Coaching & Sparring

Strategic sparring for senior executives

Illustration: sparring conversation at a flip chart

Strategic sparring. Some decisions and role transitions need a protected space for thinking — outside reporting lines and beyond well-meant advice. Our sparring offers exactly that: a confidential one-on-one thought partnership for leaders at the top. We work systemically and with attention to all perspectives, using hypnosystemic questioning, resources from lived experience, and a clear sequence: identity first, then architecture, then agreements. Designed as a series and linked to important milestones, it creates pragmatic routines instead of large programs. Sparring can stand on its own or become part of a broader change process: assessment, sparring, offsite, follow-through.

Sparring is a confidential one-on-one thinking partnership for leaders in key roles — usually the person with overall responsibility for a unit (executive management, divisional leadership, board, senior leadership level). It is a place where the leader can think out loud, test hypotheses, sharpen their role, and develop concrete steering moves for everyday practice.

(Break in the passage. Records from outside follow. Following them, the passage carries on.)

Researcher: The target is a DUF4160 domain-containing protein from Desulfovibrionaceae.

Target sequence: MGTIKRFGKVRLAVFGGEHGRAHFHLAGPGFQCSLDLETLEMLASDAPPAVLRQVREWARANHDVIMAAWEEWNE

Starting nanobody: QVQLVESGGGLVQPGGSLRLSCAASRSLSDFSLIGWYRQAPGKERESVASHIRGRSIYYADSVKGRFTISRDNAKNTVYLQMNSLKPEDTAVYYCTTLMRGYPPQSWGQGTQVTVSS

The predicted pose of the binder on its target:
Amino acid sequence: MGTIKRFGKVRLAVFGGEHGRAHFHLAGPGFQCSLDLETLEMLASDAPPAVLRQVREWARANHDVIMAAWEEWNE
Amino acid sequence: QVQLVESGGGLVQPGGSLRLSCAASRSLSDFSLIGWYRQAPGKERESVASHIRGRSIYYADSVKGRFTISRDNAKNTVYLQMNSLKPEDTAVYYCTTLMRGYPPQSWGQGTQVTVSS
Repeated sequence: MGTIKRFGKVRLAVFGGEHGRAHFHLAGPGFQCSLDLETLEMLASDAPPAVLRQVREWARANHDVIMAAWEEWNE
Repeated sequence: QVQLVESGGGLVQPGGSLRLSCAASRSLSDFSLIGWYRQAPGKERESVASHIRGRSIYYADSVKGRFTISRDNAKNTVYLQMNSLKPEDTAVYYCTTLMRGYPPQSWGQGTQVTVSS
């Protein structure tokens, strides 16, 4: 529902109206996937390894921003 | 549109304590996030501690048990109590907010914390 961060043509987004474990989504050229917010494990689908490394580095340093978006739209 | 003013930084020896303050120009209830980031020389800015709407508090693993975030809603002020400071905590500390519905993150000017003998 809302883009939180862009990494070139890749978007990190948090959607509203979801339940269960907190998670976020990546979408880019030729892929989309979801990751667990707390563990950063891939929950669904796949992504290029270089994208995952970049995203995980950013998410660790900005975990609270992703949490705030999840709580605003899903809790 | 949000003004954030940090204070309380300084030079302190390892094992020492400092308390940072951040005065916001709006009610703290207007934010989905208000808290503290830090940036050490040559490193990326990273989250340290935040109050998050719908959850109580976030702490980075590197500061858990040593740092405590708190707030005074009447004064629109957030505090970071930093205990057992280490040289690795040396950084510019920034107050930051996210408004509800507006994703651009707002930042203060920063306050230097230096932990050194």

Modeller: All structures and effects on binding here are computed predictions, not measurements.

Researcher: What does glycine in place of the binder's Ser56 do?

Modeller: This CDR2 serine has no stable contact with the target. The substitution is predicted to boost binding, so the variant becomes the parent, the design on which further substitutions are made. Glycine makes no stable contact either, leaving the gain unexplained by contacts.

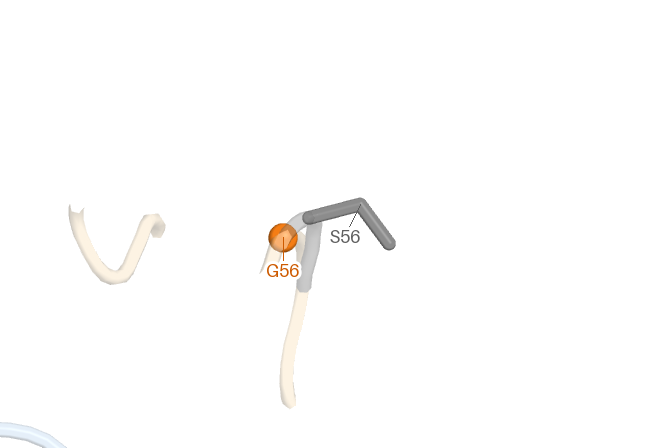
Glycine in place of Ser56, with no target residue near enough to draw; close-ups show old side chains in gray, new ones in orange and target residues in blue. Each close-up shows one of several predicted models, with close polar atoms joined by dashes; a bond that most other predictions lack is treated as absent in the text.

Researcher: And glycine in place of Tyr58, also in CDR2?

Positioning — what defines sparring:

  • It is thought partnership around strategic questions; the answers are developed with the leader from inside the concrete context.
  • It is tailored to the situation; the way of working follows what the situation requires.
  • The focus is the leadership role and its impact in the system.
  • It creates a protected space of trust; what is discussed in sparring stays there.

Sparring is systemic and multiperspectival: the focus is the interaction between leader, team, and organization — and how the leader can become more effective within that system.

When sparring fits

  • Role transitions or a changed leadership style that needs to become more recognizable and usable for the surrounding system.
  • Transformation and pressure situations in which clarity, consistency, and stance at the top are decisive.
  • High-stakes decisions about people, structure, or positioning that benefit from a protected thinking space.
  • Preparation and debriefing of important leadership and team moments (offsites, reviews, town halls).
  • Support over a stretch of change when the top leader needs a continuous outside thinking partner.

What the client gains

  • a sharpened leadership role that connects better with the leader’s context
  • concrete communication, behavioral, and steering moves: pragmatic routines that can be used immediately
  • a condensed picture of the situation — patterns and fields of tension — as a basis for the next leadership and team steps, focused on patterns rather than individual evaluation
  • key meetings prepared and debriefed (offsites, reviews) with a clear design
  • continuity and commitment across the stretch of change: a topic overview, follow-through on activities, and fixed review anchors

Sparring also appears as a component in other service areas — in team and leadership-team development and in change & transformation.